- Spencer, New York Location within the state of New York
- Coordinates: 42°12′45″N 76°29′47″W﻿ / ﻿42.21250°N 76.49639°W
- Country: United States
- State: New York
- County: Tioga
- Settled: 1794
- Incorporated: 1886
- Named after: Ambrose Spencer

Area
- • Total: 1.05 sq mi (2.72 km^{2})
- • Land: 1.03 sq mi (2.68 km^{2})
- • Water: 0.015 sq mi (0.04 km^{2})
- Elevation: 994 ft (303 m)

Population (2020)
- • Total: 719
- • Density: 694.5/sq mi (268.16/km^{2})
- Time zone: UTC-5 (Eastern (EST))
- • Summer (DST): UTC-4 (EDT)
- ZIP code: 14883
- Area code: 607
- FIPS code: 36-70167
- GNIS feature ID: 2391153
- Website: villageofspencer.com

= Spencer (village), New York =

Spencer is a village located in the Town of Spencer in Tioga County, New York, United States. The population was 759 at the 2010 census. It is part of the Binghamton Metropolitan Statistical Area. The town and village are named after Judge Ambrose Spencer.

The Village of Spencer is located in the center of the town and is south of Ithaca.

== History ==
The village is the location for the first settlement of the town, around 1794. It was called "Drake Settlement," at first, but the name was changed to "Spencer" when the town was organized and the village assumed the neighboring community of "Milltown." The village was popularly called "Pumpkin Hook" in the past.

Spencer was the county seat of Tioga County from 1812 to 1821.

The First Presbyterian Church was listed on the National Register of Historic Places in 2005.

==Geography==
Spencer is located at (42.212423, -76.496345).

According to the United States Census Bureau, the village has a total area of 1.0 square miles (2.7 km^{2}), of which 1.0 square miles (2.7 km^{2}) is land and 0.96% is water.

The Catatonk Creek flows past the village.

New York State Route 34 and New York State Route 96 diverge in the village.

==Demographics==

As of the census of 2000, there were 731 people, 295 households, and 199 families residing in the village. The population density was 708.0 PD/sqmi. There were 316 housing units at an average density of 306.0 /sqmi. The racial makeup of the village was 97.81% White, 0.68% Black or African American, 0.14% Native American, 0.27% Asian, 0.14% from other races, and 0.96% from two or more races. Hispanic or Latino of any race were 0.55% of the population.

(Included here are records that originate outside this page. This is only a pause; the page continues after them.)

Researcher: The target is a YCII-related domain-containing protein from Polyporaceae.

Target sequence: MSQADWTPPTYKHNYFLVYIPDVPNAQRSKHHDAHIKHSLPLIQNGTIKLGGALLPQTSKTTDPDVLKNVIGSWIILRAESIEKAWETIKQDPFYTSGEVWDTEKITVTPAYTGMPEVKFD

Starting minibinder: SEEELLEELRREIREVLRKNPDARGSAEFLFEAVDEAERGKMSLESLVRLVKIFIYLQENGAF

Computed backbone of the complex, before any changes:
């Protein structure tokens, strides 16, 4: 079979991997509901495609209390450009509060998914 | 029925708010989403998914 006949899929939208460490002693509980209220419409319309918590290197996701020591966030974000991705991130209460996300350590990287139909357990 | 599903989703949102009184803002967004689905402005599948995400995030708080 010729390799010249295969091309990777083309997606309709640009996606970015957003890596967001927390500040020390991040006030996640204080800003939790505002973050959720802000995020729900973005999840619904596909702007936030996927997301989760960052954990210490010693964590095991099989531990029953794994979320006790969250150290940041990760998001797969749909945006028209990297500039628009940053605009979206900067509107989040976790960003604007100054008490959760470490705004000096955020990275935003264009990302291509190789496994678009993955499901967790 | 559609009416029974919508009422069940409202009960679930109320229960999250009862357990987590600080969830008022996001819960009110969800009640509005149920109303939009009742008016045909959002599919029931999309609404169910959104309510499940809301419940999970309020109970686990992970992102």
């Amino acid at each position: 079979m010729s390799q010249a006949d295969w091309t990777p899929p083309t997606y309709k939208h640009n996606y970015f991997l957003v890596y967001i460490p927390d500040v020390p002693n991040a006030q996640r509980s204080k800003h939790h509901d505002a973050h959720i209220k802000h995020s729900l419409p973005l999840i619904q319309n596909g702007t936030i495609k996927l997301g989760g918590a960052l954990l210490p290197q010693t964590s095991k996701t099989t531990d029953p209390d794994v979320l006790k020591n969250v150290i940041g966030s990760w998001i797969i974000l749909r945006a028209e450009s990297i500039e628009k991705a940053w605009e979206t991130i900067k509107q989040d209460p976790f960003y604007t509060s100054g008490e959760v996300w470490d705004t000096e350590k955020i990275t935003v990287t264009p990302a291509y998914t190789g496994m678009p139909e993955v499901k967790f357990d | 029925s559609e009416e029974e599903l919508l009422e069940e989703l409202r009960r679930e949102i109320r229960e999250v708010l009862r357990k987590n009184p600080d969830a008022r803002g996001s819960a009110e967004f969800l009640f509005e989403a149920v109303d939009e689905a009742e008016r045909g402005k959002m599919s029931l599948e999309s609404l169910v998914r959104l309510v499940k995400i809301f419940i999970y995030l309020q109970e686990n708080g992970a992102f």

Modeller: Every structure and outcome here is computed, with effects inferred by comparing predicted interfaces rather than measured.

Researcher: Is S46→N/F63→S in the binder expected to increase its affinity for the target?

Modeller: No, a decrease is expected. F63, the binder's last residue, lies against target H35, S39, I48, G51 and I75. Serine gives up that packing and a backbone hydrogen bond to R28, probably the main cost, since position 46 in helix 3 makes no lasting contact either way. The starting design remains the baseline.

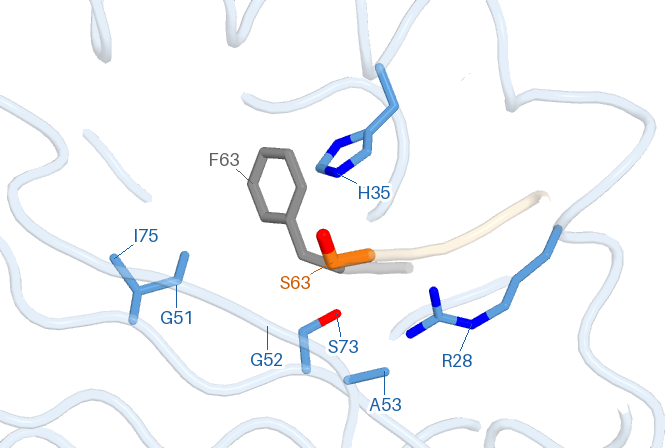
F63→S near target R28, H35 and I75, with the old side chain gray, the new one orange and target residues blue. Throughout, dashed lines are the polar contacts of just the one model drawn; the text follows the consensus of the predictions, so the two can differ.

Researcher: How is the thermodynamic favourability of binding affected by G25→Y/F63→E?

There were 295 households, out of which 33.6% had children under the age of 18 living with them, 48.8% were married couples living together, 15.6% had a female householder with no husband present, and 32.5% were non-families. 28.5% of all households were made up of individuals, and 7.8% had someone living alone who was 65 years of age or older. The average household size was 2.46 and the average family size was 2.98.

In the village, the population was spread out, with 27.4% under the age of 18, 6.8% from 18 to 24, 27.2% from 25 to 44, 26.0% from 45 to 64, and 12.6% who were 65 years of age or older. The median age was 37 years. For every 100 females, there were 88.9 males. For every 100 females age 18 and over, there were 79.4 males.

The median income for a household in the village was $32,955, and the median income for a family was $37,222. Males had a median income of $28,125 versus $21,900 for females. The per capita income for the village was $15,925. About 10.6% of families and 14.1% of the population were below the poverty line, including 19.7% of those under age 18 and 6.4% of those age 65 or over.

Historical population
| Census | Pop. | Note | %± |
| 1880 | 700 |  | — |
| 1890 | 810 |  | 15.7% |
| 1900 | 707 |  | −12.7% |
| 1910 | 569 |  | −19.5% |
| 1920 | 661 |  | 16.2% |
| 1930 | 628 |  | −5.0% |
| 1940 | 615 |  | −2.1% |
| 1950 | 694 |  | 12.8% |
| 1960 | 767 |  | 10.5% |
| 1970 | 854 |  | 11.3% |
| 1980 | 863 |  | 1.1% |
| 1990 | 815 |  | −5.6% |
| 2000 | 731 |  | −10.3% |
| 2010 | 759 |  | 3.8% |
| 2020 | 719 |  | −5.3% |
U.S. Decennial Census

==Education==
It is within the Spencer-Van Etten Central School District.